- Born: 1978 (age 47–48) Canada
- Genres: Electronica, fusion, spoken word, ambient
- Occupations: Music producer, film composer, songwriter, spoken word artist
- Website: www.omnesia.com

= Anuj Rastogi =

Anuj Rastogi (born 1978), is a Toronto, Ontario, Canada based film composer, producer, musician, spoken-word artist, writer and live event producer. He is an active collaborator, and founder of independent music label Omnesia Records.

== Biography ==

=== Early life ===
Rastogi was raised in Edmonton, Alberta, Canada, and later moved to Toronto. Rastogi learned the keyboard and piano as a child, and went on to play the jazz tuba, tenor and soprano saxophones, and percussion throughout primary and secondary/high school.
 He also developed a working familiarity with a number of other instruments, and began to experiment with composition and arrangement.

Rastogi holds undergraduate degrees from the University of Alberta (BComm) and an MBA from the Schulich School of Business at York University.

=== Career ===
Though having experimented with sound and composition for much of his life, Rastogi began producing music in 2002. In 2003, Rastogi met Ghazal and tabla artist Cassius Khan, and began to bridge traditional and electronic music through their first few collaborations. Since 2003, Rastogi has continued to work with an extensive list of folk, classical, and contemporary artists of several musical styles.

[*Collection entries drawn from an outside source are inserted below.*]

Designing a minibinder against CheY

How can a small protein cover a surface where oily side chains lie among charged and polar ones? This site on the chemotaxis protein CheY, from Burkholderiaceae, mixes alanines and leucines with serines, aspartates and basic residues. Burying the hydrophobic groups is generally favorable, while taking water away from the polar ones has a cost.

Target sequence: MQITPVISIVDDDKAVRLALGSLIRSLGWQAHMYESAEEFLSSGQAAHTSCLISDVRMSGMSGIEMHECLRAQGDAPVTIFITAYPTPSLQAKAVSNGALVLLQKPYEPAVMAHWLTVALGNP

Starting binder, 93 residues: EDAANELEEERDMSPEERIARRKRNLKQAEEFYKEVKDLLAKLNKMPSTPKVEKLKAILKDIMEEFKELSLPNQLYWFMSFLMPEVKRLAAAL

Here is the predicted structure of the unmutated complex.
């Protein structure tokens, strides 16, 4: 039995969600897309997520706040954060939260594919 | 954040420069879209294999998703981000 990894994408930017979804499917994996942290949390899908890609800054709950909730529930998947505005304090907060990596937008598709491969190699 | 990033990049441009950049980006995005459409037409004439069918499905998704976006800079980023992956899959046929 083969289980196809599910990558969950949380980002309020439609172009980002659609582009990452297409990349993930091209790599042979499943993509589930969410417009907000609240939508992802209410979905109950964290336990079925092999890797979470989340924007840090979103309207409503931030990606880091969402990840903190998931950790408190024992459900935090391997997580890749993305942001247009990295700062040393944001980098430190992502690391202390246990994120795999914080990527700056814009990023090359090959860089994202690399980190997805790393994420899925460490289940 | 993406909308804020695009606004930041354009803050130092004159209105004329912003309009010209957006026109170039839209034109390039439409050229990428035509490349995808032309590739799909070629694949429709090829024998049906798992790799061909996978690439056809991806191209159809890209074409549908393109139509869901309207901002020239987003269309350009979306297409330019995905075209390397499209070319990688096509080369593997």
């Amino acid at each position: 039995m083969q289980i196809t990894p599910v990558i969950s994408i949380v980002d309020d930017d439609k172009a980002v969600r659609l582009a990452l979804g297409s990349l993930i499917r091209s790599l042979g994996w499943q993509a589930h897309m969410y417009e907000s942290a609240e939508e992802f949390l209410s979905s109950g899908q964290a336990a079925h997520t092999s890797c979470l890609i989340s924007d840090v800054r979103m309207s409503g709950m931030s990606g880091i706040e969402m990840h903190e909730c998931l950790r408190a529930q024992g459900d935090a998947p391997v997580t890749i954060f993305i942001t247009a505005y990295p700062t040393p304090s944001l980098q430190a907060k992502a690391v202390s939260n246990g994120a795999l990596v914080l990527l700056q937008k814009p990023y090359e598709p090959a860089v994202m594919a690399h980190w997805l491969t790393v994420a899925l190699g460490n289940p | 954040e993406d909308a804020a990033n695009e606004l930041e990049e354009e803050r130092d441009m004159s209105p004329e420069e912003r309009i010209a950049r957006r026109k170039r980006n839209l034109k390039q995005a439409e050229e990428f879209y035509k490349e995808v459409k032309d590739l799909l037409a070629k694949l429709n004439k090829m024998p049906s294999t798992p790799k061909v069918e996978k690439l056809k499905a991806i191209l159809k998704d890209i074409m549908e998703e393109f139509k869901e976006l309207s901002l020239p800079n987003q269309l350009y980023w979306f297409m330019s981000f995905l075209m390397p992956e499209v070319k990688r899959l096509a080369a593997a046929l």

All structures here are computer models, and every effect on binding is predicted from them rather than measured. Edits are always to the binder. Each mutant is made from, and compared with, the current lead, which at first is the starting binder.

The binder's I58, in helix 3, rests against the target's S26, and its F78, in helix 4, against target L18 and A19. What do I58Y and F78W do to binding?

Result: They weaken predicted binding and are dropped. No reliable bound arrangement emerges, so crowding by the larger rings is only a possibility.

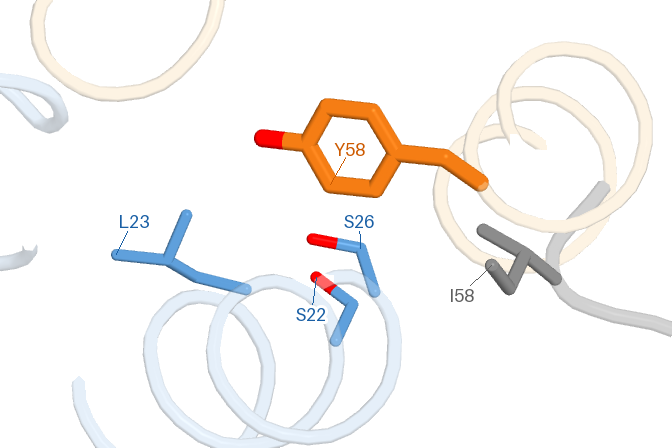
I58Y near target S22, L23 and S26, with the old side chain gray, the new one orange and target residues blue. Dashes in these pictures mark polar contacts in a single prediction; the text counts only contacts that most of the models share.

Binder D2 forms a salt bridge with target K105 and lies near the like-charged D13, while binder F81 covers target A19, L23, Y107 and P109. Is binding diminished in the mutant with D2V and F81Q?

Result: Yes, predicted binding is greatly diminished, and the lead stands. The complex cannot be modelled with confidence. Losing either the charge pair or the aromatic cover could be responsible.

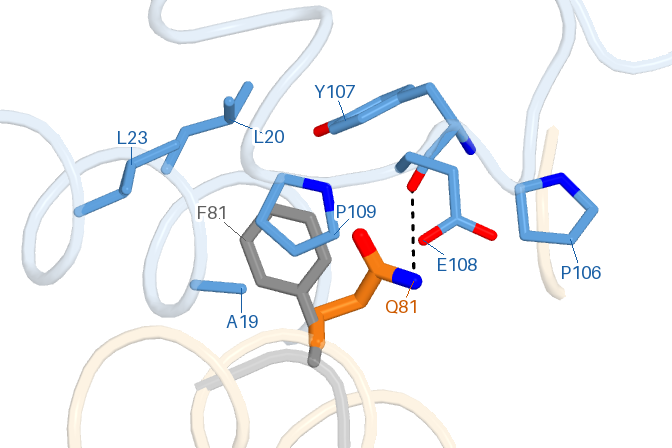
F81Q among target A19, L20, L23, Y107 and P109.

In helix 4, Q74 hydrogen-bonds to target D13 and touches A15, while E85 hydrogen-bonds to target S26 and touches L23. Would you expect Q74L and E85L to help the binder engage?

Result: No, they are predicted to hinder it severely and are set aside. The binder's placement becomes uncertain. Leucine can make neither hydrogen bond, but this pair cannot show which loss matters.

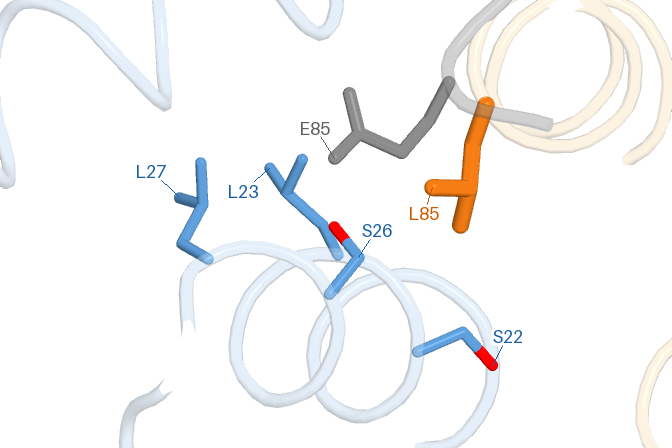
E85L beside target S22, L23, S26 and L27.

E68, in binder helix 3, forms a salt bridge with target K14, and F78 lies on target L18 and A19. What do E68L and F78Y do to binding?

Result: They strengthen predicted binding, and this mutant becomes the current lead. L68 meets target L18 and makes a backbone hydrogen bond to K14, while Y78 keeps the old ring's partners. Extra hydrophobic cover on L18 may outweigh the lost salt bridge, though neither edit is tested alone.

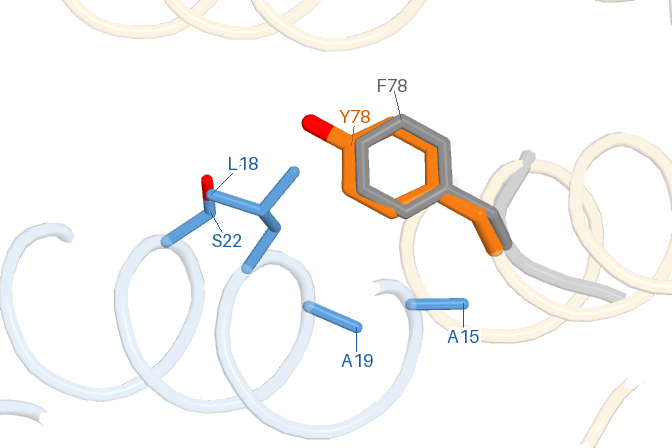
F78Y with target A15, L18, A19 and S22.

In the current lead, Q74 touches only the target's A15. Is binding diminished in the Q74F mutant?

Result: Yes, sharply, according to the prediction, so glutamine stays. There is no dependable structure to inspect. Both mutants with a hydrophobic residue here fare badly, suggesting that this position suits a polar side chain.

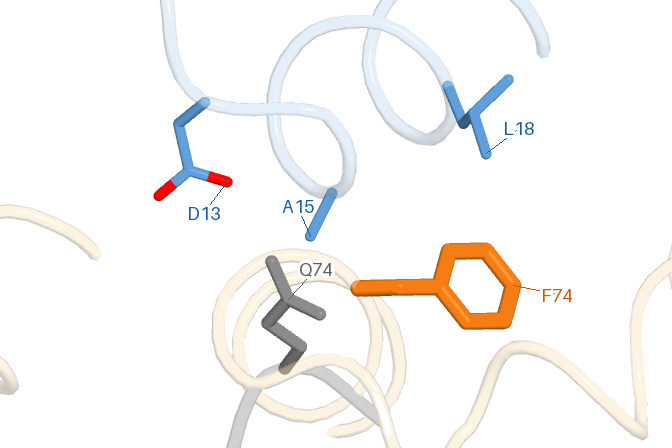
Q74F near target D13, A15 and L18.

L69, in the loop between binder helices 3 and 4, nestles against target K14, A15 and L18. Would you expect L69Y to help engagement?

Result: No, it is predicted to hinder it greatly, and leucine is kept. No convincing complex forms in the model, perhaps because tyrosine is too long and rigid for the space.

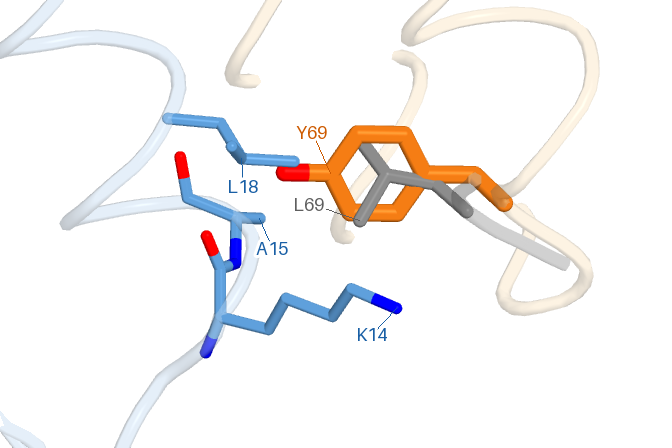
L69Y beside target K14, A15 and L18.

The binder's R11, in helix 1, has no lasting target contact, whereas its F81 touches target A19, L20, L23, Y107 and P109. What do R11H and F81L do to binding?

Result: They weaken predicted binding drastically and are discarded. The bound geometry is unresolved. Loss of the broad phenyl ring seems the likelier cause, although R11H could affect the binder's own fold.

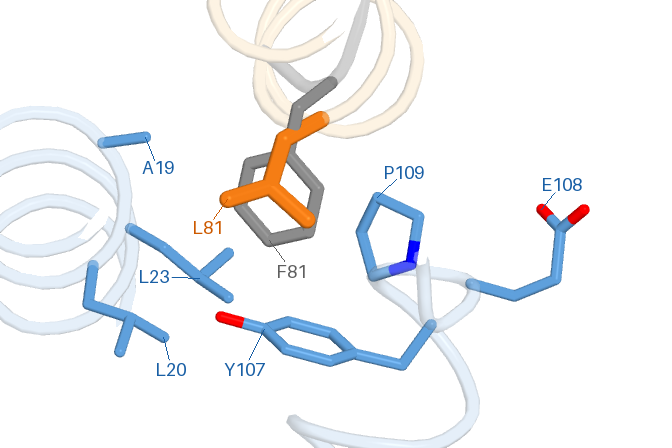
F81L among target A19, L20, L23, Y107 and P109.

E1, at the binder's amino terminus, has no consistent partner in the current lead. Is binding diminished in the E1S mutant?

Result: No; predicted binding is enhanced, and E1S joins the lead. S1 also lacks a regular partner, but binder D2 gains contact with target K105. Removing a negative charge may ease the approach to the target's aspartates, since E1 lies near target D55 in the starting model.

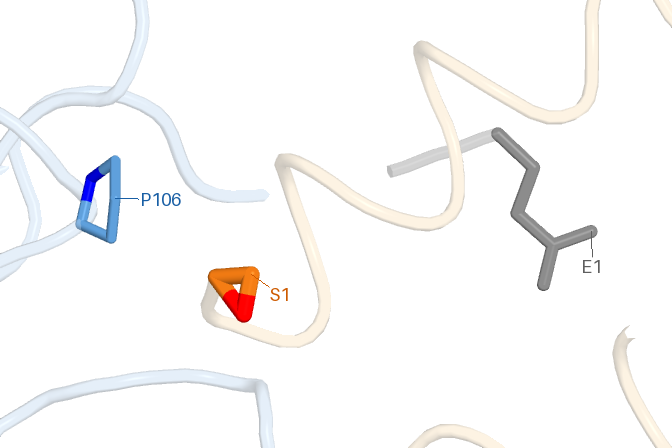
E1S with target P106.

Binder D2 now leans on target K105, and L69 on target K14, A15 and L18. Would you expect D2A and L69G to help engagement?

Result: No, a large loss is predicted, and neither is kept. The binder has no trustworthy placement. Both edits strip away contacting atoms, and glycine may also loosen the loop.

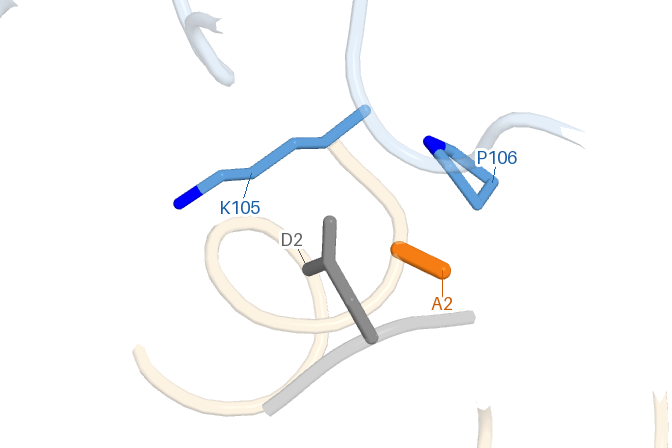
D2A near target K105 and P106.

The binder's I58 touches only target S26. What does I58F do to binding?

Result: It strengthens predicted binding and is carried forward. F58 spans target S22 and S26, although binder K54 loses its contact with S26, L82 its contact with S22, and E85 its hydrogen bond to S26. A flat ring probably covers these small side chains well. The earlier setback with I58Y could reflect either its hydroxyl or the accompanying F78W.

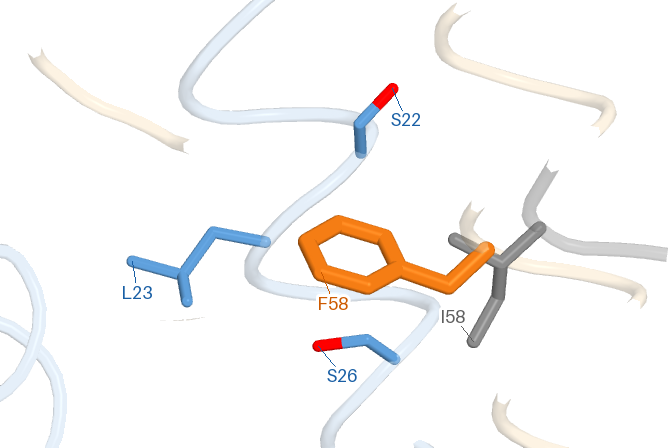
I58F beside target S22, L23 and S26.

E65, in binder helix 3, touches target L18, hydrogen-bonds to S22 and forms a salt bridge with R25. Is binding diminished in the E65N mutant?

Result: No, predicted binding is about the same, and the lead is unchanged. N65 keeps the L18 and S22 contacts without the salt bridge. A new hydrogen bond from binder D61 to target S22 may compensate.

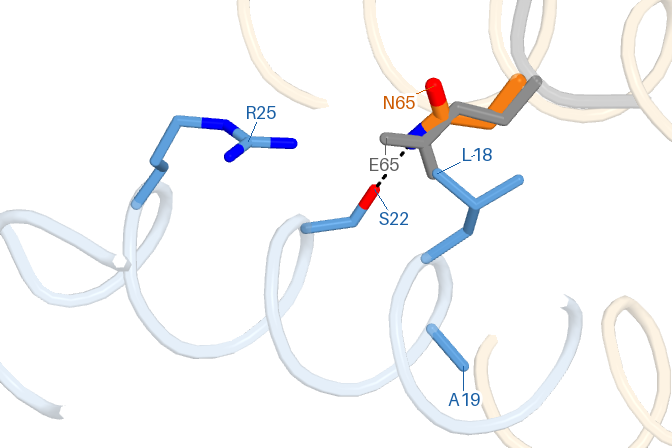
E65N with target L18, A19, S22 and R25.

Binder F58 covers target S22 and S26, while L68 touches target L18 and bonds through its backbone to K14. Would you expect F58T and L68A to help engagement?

His 2007 debut album Omnesia featured 10 artists, and many styles under one studio project composed and produced by Rastogi. Omnesia received critical and audience acclaim throughout 2007/2008 for its unique blend and vision. Inside Entertainment magazine's Editor's Pick for 2007 stated, "Ambient electronica 'takes chai' with rap, sitar, tabla, saxophone, spoken word and Hindi-pop. This self-titled sonic journey from... Anuj Rastogi ventures excitingly close to AR Rahman territory."

2009's "Dark Matter" showcased a heavier musical aesthetic, winning equal critical praise and new fans in bass-heavy genres.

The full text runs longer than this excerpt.